李承耸耸肩,心安理得的将这张颇为精致的名片,塞入口袋,至于打不打……
嘿嘿,看晚上的心情!
航班晚点四十分钟,兰国下午四点四十分,空客330终于降落在斯希普霍尔机场。
吴卫忠拿上行礼,李承示意他等一等,等许老过来时,和他告别一声。
“小李,有朋友来接你么?史基浦机场距离丹州,很有一段距离的。”见李承站在走道旁边,许老爷子伸伸手示意他走在前面,又问了一句。
“我坐机场大巴,刚好感受一下西欧风情。”李承笑着让老先生先行。
老先生拉着李承的胳膊,推了推,俩人一前一后往机舱门走去,“要不,我这边有朋友来接,你和我一道?”
“谢谢,真不用。我确实想见识这边的风景,感受一下兰国民风民俗。”第一次接触,不好打扰太过,李承很有分寸的谢绝对方好意。
跨过机舱门时,乘务长方妮达对着两人微微躬身,“请慢走!”
又对李承挑了挑眉。
李承站在老爷子身后,手指做了个打电话的手势,又向再和对方摆摆。
航栈通道中,一股冷风吹得李承一哆嗦,和许老作别后,赶紧打开皮箱,掏出外套套上——兰国正处于冬春之交,温度很低的。

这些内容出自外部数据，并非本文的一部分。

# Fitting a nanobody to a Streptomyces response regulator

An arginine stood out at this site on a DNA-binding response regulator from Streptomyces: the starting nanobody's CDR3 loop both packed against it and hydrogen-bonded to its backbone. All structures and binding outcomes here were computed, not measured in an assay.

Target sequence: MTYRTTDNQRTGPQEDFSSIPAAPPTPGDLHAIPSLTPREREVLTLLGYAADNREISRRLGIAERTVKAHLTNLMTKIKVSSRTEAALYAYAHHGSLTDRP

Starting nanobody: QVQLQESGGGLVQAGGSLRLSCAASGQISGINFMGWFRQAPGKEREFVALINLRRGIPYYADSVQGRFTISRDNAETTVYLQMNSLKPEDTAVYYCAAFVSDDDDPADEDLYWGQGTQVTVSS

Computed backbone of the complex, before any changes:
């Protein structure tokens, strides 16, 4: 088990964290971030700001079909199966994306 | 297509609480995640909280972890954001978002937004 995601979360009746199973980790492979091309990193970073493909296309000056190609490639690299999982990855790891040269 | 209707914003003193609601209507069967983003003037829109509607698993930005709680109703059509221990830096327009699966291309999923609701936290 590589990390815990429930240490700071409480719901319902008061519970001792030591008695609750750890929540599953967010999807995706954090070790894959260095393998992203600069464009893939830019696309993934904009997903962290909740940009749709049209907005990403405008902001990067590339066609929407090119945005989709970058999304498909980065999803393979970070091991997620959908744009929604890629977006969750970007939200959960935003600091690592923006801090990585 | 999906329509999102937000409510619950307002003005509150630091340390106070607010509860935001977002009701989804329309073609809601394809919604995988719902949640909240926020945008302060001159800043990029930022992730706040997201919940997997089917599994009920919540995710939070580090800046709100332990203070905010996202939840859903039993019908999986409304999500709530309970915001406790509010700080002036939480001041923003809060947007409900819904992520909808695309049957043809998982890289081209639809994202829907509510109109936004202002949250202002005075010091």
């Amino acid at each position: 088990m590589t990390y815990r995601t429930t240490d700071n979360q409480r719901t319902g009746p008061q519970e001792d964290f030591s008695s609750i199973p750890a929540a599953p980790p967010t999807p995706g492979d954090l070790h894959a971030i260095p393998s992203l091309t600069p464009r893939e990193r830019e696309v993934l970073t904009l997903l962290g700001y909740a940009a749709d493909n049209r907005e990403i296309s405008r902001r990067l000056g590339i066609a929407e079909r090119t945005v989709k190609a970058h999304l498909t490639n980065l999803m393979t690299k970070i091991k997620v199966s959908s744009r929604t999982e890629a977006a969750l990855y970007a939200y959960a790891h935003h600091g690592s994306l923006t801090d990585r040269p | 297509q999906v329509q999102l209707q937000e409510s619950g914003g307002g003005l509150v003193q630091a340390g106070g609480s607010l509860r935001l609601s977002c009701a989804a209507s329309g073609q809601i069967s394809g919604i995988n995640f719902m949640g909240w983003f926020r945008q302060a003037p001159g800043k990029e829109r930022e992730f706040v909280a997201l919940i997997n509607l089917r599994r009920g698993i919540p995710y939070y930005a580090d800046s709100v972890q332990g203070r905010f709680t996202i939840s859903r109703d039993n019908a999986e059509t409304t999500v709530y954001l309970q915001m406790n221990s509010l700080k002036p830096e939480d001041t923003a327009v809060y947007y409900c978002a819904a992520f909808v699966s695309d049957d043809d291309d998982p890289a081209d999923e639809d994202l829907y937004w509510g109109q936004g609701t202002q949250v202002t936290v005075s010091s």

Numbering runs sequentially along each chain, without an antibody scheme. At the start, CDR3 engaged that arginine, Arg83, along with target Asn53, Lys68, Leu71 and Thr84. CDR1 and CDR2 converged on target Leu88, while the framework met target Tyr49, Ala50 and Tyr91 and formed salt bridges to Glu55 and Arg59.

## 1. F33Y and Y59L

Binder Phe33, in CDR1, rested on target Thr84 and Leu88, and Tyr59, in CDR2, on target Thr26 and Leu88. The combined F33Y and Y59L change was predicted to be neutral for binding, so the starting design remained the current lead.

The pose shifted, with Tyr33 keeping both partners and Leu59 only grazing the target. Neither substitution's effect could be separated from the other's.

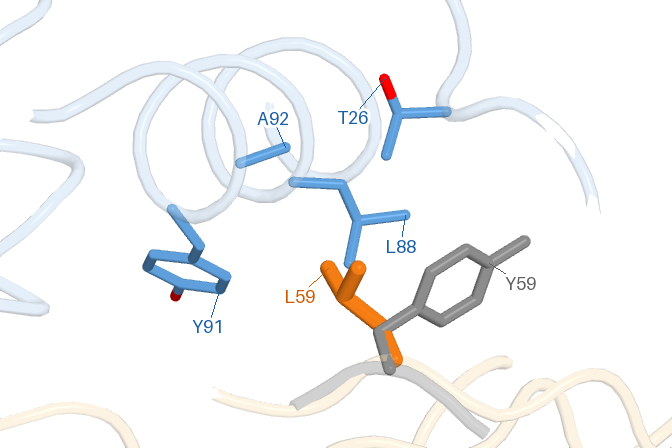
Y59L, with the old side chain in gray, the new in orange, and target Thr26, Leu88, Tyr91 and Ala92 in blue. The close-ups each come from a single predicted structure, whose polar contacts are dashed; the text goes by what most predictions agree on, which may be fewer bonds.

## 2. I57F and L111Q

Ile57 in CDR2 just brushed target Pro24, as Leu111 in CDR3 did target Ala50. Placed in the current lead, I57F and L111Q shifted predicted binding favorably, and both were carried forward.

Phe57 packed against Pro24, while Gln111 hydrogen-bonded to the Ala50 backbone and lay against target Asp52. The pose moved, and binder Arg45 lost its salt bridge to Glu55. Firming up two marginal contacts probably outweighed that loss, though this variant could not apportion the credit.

左古不知何时从后面赶上来,身上也披着外套。这位自从被许老“名片事件”刺激了一下之后,安静下来,估计也在反思呢。见到李承,又瞅瞅许老离开的背影,他低声问道,“小李,你跟我说实话,我是不是那句话得罪了那老头子了?”
晕,有这么问刚刚接触的人么?
左古这人吧,大嘴巴,爱显摆,有些势利,至于心地……倒不是那么坏——刚才听说李承要去德伦特省追回宋代肉身佛像,他还想着要帮忙呢。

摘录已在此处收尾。